------ Given data ------

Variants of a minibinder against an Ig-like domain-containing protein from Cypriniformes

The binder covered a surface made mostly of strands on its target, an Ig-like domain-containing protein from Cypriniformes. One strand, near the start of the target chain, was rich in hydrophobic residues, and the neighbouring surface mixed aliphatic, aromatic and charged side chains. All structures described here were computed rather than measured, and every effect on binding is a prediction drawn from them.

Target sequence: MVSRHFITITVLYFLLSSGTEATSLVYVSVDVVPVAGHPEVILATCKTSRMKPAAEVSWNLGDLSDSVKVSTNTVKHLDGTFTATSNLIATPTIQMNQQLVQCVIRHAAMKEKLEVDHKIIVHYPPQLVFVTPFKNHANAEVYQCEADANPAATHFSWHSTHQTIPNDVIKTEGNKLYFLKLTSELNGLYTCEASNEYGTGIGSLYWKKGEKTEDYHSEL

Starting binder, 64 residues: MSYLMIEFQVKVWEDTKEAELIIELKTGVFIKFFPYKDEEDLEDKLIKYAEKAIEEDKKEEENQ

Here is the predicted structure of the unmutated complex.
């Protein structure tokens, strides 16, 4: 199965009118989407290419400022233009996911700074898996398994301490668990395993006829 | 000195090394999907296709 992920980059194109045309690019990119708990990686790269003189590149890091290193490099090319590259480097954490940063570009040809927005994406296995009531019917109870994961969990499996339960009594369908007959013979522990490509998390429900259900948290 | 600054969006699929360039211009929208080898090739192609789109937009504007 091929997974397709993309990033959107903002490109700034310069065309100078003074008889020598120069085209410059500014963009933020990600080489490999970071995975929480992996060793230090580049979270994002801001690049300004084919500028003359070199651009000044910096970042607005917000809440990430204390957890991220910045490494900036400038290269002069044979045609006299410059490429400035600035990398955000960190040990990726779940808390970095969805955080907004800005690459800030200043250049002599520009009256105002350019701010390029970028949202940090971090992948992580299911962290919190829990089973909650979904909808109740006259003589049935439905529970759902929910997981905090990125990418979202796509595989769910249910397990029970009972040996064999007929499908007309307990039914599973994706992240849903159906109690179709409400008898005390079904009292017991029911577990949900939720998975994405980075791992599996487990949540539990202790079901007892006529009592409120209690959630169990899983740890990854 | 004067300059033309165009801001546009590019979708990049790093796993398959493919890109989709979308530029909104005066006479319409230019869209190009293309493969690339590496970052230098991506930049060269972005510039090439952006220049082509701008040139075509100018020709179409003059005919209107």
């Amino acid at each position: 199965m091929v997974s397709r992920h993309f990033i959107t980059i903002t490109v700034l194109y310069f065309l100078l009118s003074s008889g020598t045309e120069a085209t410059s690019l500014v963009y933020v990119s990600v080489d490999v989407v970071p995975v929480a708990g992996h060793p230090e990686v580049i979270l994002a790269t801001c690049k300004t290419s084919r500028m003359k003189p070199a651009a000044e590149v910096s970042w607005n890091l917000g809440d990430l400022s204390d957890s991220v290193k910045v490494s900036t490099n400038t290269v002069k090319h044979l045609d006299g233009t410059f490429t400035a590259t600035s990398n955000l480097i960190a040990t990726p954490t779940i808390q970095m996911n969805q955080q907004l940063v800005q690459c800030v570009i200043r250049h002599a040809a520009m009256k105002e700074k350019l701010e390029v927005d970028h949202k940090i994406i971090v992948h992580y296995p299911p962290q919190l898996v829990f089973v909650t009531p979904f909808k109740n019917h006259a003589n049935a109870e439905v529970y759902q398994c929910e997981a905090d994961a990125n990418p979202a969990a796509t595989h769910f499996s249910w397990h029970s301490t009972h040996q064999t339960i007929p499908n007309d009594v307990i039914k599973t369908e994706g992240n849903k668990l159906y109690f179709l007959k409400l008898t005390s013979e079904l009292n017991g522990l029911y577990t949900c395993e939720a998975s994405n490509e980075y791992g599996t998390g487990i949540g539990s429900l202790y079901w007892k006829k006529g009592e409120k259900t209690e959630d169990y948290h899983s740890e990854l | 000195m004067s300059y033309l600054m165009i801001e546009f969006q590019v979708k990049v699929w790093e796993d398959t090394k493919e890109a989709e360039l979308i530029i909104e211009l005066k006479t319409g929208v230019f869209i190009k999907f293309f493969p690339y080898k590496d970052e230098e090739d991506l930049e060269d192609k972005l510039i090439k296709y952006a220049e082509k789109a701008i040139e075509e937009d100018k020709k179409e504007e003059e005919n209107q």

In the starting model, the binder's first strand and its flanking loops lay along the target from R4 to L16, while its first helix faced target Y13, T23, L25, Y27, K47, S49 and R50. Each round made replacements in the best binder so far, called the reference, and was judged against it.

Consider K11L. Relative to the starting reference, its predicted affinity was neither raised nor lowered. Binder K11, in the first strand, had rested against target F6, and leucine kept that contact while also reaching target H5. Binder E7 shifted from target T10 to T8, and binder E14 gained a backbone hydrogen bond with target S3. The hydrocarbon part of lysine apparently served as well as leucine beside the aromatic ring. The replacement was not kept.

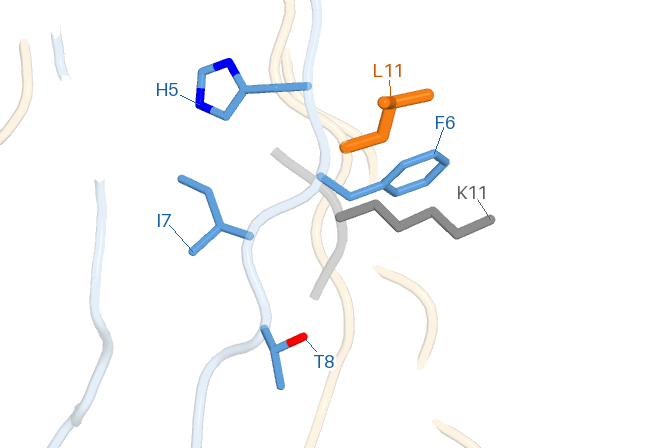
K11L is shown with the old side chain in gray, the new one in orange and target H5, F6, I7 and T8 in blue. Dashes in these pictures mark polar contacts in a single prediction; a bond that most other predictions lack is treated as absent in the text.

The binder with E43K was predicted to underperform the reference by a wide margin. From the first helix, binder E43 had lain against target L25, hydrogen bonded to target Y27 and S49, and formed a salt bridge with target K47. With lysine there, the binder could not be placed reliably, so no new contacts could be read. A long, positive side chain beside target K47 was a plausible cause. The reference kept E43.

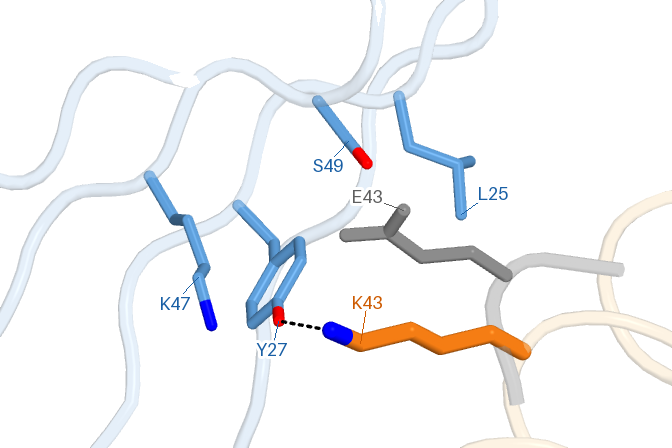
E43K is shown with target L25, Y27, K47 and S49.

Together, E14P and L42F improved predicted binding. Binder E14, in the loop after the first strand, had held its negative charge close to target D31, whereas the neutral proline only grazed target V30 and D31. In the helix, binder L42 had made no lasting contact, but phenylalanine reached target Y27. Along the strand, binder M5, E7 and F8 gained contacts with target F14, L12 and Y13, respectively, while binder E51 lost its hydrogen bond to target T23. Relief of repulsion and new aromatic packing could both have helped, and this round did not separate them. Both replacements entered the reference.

------

Which of the lines above hold the string "chain"? Pick each of them out.

• Answer space:
The binder covered a surface made mostly of strands on its target, an Ig-like domain-containing protein from Cypriniformes. One strand, near the start of the target chain, was rich in hydrophobic residues, and the neighbouring surface mixed aliphatic, aromatic and charged side chains. All structures described here were computed rather than measured, and every effect on binding is a prediction drawn from them.
K11L is shown with the old side chain in gray, the new one in orange and target H5, F6, I7 and T8 in blue. Dashes in these pictures mark polar contacts in a single prediction; a bond that most other predictions lack is treated as absent in the text.
The binder with E43K was predicted to underperform the reference by a wide margin. From the first helix, binder E43 had lain against target L25, hydrogen bonded to target Y27 and S49, and formed a salt bridge with target K47. With lysine there, the binder could not be placed reliably, so no new contacts could be read. A long, positive side chain beside target K47 was a plausible cause. The reference kept E43.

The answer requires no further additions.